[Stored dataset items]
+--

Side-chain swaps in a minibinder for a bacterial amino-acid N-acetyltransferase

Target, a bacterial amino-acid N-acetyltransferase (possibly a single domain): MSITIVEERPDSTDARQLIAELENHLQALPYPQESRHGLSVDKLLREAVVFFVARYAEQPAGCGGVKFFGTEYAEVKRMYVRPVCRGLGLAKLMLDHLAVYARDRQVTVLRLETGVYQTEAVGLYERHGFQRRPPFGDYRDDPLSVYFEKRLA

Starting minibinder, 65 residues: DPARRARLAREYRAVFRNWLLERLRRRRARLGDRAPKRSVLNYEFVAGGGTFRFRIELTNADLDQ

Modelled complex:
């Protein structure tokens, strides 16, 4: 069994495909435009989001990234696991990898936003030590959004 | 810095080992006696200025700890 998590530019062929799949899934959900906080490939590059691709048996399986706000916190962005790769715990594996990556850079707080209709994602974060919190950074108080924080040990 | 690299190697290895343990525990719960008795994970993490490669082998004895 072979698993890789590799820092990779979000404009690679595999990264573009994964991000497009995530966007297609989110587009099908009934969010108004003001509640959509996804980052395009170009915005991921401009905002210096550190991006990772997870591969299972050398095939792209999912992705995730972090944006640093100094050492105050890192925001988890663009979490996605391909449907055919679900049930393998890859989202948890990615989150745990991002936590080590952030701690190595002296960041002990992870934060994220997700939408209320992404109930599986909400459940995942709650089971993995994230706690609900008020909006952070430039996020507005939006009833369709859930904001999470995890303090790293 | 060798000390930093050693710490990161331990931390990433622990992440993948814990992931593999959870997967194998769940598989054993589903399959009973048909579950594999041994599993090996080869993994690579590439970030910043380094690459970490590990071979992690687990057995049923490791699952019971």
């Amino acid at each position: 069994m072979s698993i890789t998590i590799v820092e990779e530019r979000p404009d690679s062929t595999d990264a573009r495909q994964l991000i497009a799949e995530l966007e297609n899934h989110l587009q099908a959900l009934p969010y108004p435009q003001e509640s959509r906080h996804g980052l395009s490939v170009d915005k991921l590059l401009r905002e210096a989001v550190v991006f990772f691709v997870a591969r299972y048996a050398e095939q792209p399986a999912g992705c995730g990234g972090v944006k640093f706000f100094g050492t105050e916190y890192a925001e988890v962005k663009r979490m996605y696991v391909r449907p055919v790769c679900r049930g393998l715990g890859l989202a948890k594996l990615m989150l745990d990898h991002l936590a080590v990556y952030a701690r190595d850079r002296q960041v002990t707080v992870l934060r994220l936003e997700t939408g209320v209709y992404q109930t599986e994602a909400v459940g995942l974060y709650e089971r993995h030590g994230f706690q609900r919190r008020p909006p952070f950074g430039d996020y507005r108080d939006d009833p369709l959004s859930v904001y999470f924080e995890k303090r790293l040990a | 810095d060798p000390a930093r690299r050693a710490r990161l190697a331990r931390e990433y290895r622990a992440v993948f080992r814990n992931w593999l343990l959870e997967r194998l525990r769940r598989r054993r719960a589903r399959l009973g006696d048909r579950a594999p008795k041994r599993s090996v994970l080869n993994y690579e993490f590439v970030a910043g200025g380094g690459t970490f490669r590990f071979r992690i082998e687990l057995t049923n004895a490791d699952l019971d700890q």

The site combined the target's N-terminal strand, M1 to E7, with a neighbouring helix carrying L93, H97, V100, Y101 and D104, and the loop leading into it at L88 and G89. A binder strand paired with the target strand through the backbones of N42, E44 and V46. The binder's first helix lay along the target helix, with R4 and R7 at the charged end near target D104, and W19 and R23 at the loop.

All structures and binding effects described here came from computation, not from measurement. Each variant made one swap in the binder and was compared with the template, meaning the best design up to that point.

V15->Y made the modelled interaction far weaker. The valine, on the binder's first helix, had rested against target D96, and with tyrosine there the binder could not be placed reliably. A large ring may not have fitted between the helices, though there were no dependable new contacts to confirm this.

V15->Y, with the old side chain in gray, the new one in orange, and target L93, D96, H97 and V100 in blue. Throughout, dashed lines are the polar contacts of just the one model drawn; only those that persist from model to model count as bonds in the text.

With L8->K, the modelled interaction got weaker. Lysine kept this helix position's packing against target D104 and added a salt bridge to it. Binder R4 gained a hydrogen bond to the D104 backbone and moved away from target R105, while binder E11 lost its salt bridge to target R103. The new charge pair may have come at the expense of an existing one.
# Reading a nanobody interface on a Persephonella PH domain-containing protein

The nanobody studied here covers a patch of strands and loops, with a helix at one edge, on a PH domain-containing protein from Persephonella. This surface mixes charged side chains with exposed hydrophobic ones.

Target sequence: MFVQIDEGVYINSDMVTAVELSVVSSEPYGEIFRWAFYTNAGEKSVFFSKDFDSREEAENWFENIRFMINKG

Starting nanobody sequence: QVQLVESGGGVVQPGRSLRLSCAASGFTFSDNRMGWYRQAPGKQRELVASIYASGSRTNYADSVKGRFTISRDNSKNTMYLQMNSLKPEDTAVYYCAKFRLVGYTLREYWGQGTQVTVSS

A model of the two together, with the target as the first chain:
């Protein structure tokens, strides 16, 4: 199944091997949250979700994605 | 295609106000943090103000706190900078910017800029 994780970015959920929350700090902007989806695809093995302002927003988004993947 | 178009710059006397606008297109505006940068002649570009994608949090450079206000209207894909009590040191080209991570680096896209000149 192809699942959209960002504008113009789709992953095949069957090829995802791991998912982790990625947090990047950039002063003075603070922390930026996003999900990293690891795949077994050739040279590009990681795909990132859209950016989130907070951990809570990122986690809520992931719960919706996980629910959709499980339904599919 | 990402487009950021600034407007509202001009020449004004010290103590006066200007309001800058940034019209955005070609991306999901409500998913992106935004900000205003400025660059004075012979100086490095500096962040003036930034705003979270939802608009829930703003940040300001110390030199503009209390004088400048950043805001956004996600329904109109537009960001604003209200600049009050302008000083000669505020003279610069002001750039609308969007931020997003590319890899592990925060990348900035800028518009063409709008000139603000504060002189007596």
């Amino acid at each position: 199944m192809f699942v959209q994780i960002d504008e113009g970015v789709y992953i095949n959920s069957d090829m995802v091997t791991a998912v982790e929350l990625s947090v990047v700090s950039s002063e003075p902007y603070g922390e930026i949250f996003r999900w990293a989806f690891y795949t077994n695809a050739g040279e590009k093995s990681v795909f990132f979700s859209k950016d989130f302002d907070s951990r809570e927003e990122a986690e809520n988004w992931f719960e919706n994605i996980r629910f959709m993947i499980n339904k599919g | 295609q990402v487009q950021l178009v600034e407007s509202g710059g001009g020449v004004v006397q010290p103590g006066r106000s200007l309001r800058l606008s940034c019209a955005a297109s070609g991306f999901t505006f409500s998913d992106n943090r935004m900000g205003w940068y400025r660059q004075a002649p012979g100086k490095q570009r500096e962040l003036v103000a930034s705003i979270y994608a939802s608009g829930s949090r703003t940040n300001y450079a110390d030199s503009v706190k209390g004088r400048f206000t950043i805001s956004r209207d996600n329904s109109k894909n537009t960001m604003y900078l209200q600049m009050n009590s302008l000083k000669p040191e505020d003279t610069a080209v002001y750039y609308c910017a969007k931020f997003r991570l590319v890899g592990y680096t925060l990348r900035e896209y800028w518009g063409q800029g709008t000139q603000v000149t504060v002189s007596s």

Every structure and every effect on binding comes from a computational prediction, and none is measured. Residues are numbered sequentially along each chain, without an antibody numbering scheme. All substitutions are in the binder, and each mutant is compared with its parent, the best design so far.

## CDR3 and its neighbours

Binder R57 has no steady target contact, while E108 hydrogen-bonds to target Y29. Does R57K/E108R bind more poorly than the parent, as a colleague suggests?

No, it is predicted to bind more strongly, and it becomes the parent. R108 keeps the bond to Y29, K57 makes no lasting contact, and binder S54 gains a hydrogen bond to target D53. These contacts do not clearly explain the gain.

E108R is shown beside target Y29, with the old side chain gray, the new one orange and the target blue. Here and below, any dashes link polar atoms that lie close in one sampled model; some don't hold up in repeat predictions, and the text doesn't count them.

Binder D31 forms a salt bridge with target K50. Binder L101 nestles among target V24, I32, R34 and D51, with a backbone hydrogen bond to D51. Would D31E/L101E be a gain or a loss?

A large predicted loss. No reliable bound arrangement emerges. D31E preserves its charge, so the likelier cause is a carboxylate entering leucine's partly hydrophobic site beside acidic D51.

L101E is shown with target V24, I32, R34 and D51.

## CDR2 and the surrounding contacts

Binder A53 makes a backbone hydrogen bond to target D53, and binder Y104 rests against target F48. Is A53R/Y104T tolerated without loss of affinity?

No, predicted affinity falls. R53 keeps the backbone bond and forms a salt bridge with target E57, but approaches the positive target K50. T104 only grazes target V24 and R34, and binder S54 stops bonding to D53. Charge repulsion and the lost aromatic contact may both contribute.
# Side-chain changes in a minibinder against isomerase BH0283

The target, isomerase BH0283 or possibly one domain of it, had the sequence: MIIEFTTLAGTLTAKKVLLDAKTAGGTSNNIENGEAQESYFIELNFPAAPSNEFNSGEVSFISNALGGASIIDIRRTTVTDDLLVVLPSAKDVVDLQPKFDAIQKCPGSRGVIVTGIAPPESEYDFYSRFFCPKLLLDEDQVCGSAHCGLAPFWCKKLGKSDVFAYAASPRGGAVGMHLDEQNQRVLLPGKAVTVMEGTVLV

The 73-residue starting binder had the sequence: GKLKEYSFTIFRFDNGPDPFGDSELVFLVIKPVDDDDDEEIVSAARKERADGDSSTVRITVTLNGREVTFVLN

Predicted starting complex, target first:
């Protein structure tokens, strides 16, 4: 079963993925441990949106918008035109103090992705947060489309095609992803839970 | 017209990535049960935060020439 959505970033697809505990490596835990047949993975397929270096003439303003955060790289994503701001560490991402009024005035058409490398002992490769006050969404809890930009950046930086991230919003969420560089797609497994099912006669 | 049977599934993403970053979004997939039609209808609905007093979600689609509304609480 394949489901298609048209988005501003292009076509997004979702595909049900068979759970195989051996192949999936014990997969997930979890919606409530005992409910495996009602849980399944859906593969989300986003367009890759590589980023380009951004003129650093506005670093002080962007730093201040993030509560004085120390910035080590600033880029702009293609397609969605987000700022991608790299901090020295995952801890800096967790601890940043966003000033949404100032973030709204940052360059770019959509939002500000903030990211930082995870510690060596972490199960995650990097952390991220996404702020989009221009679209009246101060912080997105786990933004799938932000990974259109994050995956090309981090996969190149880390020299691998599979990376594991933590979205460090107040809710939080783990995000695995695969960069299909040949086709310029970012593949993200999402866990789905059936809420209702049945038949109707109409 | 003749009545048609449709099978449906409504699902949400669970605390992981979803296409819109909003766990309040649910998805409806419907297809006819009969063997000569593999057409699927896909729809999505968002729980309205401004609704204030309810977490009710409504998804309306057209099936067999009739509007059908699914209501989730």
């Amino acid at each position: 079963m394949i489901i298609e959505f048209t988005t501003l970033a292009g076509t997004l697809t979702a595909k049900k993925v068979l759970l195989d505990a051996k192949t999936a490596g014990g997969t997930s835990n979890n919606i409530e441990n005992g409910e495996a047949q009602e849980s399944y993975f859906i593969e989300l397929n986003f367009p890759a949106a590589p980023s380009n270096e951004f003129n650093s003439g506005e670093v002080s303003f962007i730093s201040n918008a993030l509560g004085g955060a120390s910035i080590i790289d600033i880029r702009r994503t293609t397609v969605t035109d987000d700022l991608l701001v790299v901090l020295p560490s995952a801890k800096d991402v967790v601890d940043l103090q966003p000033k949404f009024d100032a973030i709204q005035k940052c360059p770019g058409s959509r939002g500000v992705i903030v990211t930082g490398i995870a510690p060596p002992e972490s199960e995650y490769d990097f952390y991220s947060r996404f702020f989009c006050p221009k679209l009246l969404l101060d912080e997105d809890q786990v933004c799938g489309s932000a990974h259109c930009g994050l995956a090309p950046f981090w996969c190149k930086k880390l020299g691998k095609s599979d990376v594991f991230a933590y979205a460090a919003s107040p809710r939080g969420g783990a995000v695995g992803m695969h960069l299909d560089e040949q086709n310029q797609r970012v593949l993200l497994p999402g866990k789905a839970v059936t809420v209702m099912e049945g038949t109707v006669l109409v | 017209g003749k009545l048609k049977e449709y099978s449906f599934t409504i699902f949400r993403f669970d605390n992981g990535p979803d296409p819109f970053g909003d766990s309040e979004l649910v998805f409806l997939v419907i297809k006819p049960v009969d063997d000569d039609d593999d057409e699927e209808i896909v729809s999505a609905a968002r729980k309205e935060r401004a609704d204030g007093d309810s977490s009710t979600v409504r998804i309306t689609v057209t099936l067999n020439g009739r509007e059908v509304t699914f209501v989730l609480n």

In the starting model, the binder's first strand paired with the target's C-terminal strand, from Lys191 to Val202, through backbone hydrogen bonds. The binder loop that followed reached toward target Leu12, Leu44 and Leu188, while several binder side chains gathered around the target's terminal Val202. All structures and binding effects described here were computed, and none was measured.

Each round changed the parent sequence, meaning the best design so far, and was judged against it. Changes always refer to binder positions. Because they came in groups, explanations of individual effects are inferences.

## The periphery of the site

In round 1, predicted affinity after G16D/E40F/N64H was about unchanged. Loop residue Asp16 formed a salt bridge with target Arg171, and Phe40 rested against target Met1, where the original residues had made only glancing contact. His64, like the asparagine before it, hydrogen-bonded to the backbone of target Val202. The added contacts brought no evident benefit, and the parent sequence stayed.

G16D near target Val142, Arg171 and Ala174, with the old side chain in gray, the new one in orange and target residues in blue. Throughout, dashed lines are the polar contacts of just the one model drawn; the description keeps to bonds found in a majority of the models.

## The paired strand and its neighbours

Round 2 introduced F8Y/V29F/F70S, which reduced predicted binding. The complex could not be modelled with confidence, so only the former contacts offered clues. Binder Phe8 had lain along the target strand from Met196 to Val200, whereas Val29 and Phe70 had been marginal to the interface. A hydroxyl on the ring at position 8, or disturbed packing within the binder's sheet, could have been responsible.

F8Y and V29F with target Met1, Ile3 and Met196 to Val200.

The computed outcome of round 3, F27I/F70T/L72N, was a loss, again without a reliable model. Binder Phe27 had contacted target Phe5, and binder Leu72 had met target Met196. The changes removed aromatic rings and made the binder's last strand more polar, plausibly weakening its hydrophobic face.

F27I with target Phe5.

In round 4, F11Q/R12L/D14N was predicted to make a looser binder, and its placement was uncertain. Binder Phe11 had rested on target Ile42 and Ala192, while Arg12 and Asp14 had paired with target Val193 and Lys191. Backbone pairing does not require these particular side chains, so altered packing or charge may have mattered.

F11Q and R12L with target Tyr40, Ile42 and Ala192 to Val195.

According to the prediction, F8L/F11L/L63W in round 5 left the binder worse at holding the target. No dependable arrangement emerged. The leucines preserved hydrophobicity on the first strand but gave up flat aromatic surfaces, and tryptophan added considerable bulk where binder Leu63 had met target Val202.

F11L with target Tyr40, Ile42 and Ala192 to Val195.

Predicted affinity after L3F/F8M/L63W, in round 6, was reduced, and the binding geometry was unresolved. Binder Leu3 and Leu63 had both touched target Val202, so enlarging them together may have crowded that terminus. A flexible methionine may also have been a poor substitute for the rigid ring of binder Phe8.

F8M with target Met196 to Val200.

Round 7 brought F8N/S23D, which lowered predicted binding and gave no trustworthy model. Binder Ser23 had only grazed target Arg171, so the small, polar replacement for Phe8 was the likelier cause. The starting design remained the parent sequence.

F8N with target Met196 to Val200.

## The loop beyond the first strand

+--

Scan the records above for the lines holding "A model of the" and "16, 4: 199944091997949250979700994605". Transcribe those two and every line between them word for word, and no others.

A model of the two together, with the target as the first chain:
């Protein structure tokens, strides 16, 4: 199944091997949250979700994605 | 295609106000943090103000706190900078910017800029 994780970015959920929350700090902007989806695809093995302002927003988004993947 | 178009710059006397606008297109505006940068002649570009994608949090450079206000209207894909009590040191080209991570680096896209000149 192809699942959209960002504008113009789709992953095949069957090829995802791991998912982790990625947090990047950039002063003075603070922390930026996003999900990293690891795949077994050739040279590009990681795909990132859209950016989130907070951990809570990122986690809520992931719960919706996980629910959709499980339904599919 | 990402487009950021600034407007509202001009020449004004010290103590006066200007309001800058940034019209955005070609991306999901409500998913992106935004900000205003400025660059004075012979100086490095500096962040003036930034705003979270939802608009829930703003940040300001110390030199503009209390004088400048950043805001956004996600329904109109537009960001604003209200600049009050302008000083000669505020003279610069002001750039609308969007931020997003590319890899592990925060990348900035800028518009063409709008000139603000504060002189007596």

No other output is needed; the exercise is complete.